Design/methodology/approach – The paper takes the form of a qualitative approach based on an extensive review of relevant literature and the employment of examples from selected Arab countries.
Findings – The study reveals that a gap exists between the theory of Islamic management and the practice of management in Arab countries. Management in Arab countries is informed and heavily influenced by non-Islamic traditional and national cultural values and norms of different countries and by Western management thinking rather than Islamic principles derived from the Holy Quran (words of God) and the Hadith (words of the Prophet Mohamed).
Research limitations/implications – The paper argues that one of the main reasons for the lack of progress in most Arab and Islamic countries is the mismatch between global integration and local responsiveness because of an excess forward diffusion of Western management and business practices with little understanding and, hence, the implementation of Islamic management principles by both local and international managers in Arab countries. It adopts the view that there is a gap between the knowledge possessed by national and international managers in order to manage locally and what is required from the local workforce to be managed effectively. The main limitation of this study is the lack of empirical research evidence to support the points deducted from this review of literature.

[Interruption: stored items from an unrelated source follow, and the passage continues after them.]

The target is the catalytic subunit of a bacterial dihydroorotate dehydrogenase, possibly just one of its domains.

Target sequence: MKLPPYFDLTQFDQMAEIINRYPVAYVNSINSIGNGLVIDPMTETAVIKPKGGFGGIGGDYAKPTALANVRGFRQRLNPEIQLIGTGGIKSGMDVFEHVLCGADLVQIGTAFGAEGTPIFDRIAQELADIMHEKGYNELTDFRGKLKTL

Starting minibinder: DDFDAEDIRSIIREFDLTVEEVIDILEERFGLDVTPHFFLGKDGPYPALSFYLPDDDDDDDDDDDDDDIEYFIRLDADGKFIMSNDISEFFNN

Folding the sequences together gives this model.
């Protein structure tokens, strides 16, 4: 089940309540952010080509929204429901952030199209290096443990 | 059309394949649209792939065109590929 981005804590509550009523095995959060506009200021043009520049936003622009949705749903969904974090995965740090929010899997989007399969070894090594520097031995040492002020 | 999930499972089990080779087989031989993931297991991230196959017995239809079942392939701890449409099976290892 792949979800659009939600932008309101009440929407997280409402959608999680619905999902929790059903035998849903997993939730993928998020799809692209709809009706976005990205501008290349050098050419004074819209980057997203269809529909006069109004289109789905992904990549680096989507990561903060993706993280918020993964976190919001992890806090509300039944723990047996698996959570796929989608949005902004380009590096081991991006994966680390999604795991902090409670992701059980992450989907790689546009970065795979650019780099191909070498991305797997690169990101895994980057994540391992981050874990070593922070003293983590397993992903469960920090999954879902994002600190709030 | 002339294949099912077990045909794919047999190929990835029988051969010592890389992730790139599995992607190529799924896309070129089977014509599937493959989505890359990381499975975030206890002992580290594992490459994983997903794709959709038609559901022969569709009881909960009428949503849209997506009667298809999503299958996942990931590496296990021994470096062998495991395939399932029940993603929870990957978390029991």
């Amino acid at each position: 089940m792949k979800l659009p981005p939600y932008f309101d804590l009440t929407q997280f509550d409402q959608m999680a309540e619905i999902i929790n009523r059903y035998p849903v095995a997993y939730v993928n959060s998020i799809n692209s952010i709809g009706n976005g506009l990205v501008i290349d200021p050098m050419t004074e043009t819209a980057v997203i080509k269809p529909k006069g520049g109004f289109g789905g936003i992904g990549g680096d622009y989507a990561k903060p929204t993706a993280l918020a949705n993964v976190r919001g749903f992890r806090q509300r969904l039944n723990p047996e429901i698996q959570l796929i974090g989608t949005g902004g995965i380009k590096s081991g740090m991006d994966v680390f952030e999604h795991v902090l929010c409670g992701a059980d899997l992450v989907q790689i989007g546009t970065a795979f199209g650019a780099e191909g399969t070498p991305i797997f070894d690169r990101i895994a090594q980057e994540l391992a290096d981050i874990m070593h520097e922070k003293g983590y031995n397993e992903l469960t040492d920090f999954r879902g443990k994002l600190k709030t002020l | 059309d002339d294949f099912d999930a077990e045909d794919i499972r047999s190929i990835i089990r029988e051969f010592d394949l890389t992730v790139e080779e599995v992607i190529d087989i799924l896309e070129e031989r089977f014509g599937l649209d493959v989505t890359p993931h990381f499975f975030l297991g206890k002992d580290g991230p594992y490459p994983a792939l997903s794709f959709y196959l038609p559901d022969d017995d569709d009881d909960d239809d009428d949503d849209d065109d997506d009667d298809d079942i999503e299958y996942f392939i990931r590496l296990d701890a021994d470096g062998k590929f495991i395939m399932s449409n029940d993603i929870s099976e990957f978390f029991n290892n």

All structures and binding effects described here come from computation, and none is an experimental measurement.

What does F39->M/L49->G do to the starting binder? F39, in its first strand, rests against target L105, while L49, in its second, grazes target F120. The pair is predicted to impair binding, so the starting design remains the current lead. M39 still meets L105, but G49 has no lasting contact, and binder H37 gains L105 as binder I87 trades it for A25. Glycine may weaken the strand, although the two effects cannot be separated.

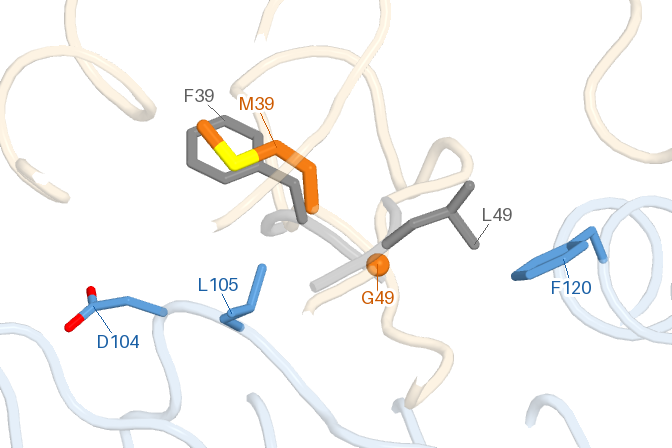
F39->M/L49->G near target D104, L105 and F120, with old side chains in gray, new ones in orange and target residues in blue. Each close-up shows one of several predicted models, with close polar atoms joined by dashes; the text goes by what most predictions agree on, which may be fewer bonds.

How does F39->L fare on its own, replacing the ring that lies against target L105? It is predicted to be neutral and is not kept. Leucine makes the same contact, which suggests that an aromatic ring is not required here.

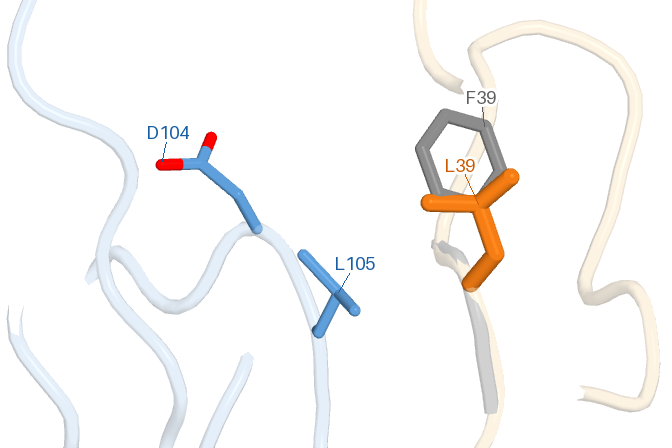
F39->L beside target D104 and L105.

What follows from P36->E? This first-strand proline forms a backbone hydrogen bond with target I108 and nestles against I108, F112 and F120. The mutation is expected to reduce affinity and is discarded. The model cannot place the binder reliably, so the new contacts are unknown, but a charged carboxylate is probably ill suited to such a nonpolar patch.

Practical implications – Understanding Islamic management principles could help to develop a more appropriate type of management best practice in Arab and Islamic countries while still benefiting from the transfer of relevant Western management techniques and Western technology. The paper also argues that a reverse diffusion of management knowledge and skills by managers of MNCs is very important for the effective management of human resources in host countries. National cultural contexts and different views of work values have made a major impact on the ability of firms to address HRM issues in different cultural settings.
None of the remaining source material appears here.